In which lines of the data does the string "holo" appear? Copy every one.

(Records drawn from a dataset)
━━━━━━━━━━
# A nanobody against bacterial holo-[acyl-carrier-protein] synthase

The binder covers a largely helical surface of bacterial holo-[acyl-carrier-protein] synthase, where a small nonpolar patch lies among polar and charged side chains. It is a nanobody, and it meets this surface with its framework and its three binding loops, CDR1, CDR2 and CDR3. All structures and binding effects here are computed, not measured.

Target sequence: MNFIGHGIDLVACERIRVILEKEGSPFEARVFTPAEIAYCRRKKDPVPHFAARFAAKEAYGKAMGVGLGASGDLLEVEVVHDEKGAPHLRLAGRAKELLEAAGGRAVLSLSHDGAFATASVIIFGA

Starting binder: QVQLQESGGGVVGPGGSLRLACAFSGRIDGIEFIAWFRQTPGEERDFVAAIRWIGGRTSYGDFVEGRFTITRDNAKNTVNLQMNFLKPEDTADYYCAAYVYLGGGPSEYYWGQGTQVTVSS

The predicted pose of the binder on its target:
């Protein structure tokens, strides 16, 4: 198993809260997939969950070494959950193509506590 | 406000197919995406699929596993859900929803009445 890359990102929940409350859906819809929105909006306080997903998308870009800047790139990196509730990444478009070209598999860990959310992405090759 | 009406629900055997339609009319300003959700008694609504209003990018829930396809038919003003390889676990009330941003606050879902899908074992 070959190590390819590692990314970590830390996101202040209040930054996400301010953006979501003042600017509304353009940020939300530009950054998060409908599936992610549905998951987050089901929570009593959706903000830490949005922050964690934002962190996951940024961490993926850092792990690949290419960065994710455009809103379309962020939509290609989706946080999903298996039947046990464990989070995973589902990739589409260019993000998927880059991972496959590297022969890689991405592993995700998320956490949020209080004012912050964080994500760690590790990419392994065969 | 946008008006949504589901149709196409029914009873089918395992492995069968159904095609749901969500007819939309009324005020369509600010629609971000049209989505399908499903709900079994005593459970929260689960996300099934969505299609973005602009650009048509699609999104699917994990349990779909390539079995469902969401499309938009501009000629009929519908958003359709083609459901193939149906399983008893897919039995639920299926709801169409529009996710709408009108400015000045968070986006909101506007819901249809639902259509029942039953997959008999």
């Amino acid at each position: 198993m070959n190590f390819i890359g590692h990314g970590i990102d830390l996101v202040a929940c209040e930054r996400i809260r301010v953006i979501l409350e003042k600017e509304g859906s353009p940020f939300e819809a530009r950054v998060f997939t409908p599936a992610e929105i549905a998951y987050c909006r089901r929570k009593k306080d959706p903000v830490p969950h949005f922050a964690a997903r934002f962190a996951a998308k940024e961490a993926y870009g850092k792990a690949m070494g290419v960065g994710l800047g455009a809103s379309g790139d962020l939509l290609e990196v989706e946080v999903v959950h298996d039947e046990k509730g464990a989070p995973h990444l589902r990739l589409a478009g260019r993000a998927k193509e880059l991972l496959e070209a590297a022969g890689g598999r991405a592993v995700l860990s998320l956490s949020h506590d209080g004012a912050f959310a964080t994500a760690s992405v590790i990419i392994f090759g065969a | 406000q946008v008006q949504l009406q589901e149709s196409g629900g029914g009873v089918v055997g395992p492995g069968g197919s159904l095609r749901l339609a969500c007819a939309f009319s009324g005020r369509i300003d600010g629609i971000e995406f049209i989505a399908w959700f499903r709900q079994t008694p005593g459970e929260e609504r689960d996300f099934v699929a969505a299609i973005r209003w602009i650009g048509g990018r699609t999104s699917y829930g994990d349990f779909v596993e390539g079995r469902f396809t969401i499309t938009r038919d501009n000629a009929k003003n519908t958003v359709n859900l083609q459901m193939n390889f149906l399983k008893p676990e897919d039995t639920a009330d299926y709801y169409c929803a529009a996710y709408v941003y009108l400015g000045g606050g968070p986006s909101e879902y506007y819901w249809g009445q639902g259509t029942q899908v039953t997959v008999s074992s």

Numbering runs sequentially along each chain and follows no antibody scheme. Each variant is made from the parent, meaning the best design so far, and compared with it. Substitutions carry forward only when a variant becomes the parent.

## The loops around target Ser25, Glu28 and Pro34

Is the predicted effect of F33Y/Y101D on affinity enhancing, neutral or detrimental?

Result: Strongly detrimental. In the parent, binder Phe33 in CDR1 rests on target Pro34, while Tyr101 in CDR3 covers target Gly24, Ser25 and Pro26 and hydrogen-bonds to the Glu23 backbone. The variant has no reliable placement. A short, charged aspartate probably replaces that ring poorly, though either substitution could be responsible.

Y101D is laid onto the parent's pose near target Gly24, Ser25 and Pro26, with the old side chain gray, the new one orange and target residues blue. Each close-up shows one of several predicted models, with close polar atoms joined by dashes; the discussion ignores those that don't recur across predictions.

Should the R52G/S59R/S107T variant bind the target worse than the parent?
━━━━━━━━━━
» **Solution to this exercise**:
# A nanobody against bacterial holo-[acyl-carrier-protein] synthase
The binder covers a largely helical surface of bacterial holo-[acyl-carrier-protein] synthase, where a small nonpolar patch lies among polar and charged side chains. It is a nanobody, and it meets this surface with its framework and its three binding loops, CDR1, CDR2 and CDR3. All structures and binding effects here are computed, not measured.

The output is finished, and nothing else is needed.